Dataset content Start Marker

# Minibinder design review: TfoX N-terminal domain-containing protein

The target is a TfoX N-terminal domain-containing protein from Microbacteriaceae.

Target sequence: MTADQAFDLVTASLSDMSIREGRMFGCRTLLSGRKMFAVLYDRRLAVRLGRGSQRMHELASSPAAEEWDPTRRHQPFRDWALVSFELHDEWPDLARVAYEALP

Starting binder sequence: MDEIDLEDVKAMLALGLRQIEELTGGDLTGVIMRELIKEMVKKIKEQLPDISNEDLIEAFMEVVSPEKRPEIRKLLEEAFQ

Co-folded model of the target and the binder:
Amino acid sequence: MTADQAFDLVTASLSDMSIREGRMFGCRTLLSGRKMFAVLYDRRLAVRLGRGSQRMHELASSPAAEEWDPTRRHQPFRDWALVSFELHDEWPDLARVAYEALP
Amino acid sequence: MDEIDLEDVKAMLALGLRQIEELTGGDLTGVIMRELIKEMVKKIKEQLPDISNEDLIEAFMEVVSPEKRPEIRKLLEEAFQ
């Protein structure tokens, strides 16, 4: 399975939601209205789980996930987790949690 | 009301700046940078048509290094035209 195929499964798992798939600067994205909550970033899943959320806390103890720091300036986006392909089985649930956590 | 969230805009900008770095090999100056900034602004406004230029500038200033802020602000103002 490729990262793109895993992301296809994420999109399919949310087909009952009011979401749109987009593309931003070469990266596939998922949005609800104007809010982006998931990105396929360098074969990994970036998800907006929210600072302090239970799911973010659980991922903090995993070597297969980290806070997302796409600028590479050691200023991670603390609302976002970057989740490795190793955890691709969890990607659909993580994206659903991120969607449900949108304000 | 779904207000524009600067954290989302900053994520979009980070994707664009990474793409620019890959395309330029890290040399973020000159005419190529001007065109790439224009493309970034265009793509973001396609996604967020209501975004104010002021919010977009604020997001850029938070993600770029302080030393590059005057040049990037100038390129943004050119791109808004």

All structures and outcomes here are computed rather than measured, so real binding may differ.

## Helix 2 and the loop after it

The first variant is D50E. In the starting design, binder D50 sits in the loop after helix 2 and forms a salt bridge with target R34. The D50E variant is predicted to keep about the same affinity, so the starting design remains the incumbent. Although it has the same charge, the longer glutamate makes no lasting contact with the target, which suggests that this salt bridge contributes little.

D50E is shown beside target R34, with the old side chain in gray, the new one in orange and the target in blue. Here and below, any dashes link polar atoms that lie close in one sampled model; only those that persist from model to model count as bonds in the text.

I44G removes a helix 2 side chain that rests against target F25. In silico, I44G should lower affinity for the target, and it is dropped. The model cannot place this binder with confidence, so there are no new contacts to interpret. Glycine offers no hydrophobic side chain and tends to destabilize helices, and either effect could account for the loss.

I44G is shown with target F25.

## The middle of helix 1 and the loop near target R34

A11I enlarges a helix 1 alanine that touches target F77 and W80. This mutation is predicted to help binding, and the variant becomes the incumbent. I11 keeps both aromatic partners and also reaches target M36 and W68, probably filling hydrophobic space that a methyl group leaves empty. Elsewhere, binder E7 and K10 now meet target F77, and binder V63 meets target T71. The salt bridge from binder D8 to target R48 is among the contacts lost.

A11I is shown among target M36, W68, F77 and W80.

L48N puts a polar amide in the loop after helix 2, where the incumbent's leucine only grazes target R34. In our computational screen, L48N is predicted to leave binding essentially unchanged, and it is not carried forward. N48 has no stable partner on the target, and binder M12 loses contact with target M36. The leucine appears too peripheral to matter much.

Dataset content End Marker

● The problem: Each record above has to be set down again, word for word.

● Solution to the problem:
# Minibinder design review: TfoX N-terminal domain-containing protein

The target is a TfoX N-terminal domain-containing protein from Microbacteriaceae.

Target sequence: MTADQAFDLVTASLSDMSIREGRMFGCRTLLSGRKMFAVLYDRRLAVRLGRGSQRMHELASSPAAEEWDPTRRHQPFRDWALVSFELHDEWPDLARVAYEALP

Starting binder sequence: MDEIDLEDVKAMLALGLRQIEELTGGDLTGVIMRELIKEMVKKIKEQLPDISNEDLIEAFMEVVSPEKRPEIRKLLEEAFQ

Co-folded model of the target and the binder:
Amino acid sequence: MTADQAFDLVTASLSDMSIREGRMFGCRTLLSGRKMFAVLYDRRLAVRLGRGSQRMHELASSPAAEEWDPTRRHQPFRDWALVSFELHDEWPDLARVAYEALP
Amino acid sequence: MDEIDLEDVKAMLALGLRQIEELTGGDLTGVIMRELIKEMVKKIKEQLPDISNEDLIEAFMEVVSPEKRPEIRKLLEEAFQ
């Protein structure tokens, strides 16, 4: 399975939601209205789980996930987790949690 | 009301700046940078048509290094035209 195929499964798992798939600067994205909550970033899943959320806390103890720091300036986006392909089985649930956590 | 969230805009900008770095090999100056900034602004406004230029500038200033802020602000103002 490729990262793109895993992301296809994420999109399919949310087909009952009011979401749109987009593309931003070469990266596939998922949005609800104007809010982006998931990105396929360098074969990994970036998800907006929210600072302090239970799911973010659980991922903090995993070597297969980290806070997302796409600028590479050691200023991670603390609302976002970057989740490795190793955890691709969890990607659909993580994206659903991120969607449900949108304000 | 779904207000524009600067954290989302900053994520979009980070994707664009990474793409620019890959395309330029890290040399973020000159005419190529001007065109790439224009493309970034265009793509973001396609996604967020209501975004104010002021919010977009604020997001850029938070993600770029302080030393590059005057040049990037100038390129943004050119791109808004």

All structures and outcomes here are computed rather than measured, so real binding may differ.

## Helix 2 and the loop after it

The first variant is D50E. In the starting design, binder D50 sits in the loop after helix 2 and forms a salt bridge with target R34. The D50E variant is predicted to keep about the same affinity, so the starting design remains the incumbent. Although it has the same charge, the longer glutamate makes no lasting contact with the target, which suggests that this salt bridge contributes little.

D50E is shown beside target R34, with the old side chain in gray, the new one in orange and the target in blue. Here and below, any dashes link polar atoms that lie close in one sampled model; only those that persist from model to model count as bonds in the text.

I44G removes a helix 2 side chain that rests against target F25. In silico, I44G should lower affinity for the target, and it is dropped. The model cannot place this binder with confidence, so there are no new contacts to interpret. Glycine offers no hydrophobic side chain and tends to destabilize helices, and either effect could account for the loss.

I44G is shown with target F25.

## The middle of helix 1 and the loop near target R34

A11I enlarges a helix 1 alanine that touches target F77 and W80. This mutation is predicted to help binding, and the variant becomes the incumbent. I11 keeps both aromatic partners and also reaches target M36 and W68, probably filling hydrophobic space that a methyl group leaves empty. Elsewhere, binder E7 and K10 now meet target F77, and binder V63 meets target T71. The salt bridge from binder D8 to target R48 is among the contacts lost.

A11I is shown among target M36, W68, F77 and W80.

L48N puts a polar amide in the loop after helix 2, where the incumbent's leucine only grazes target R34. In our computational screen, L48N is predicted to leave binding essentially unchanged, and it is not carried forward. N48 has no stable partner on the target, and binder M12 loses contact with target M36. The leucine appears too peripheral to matter much.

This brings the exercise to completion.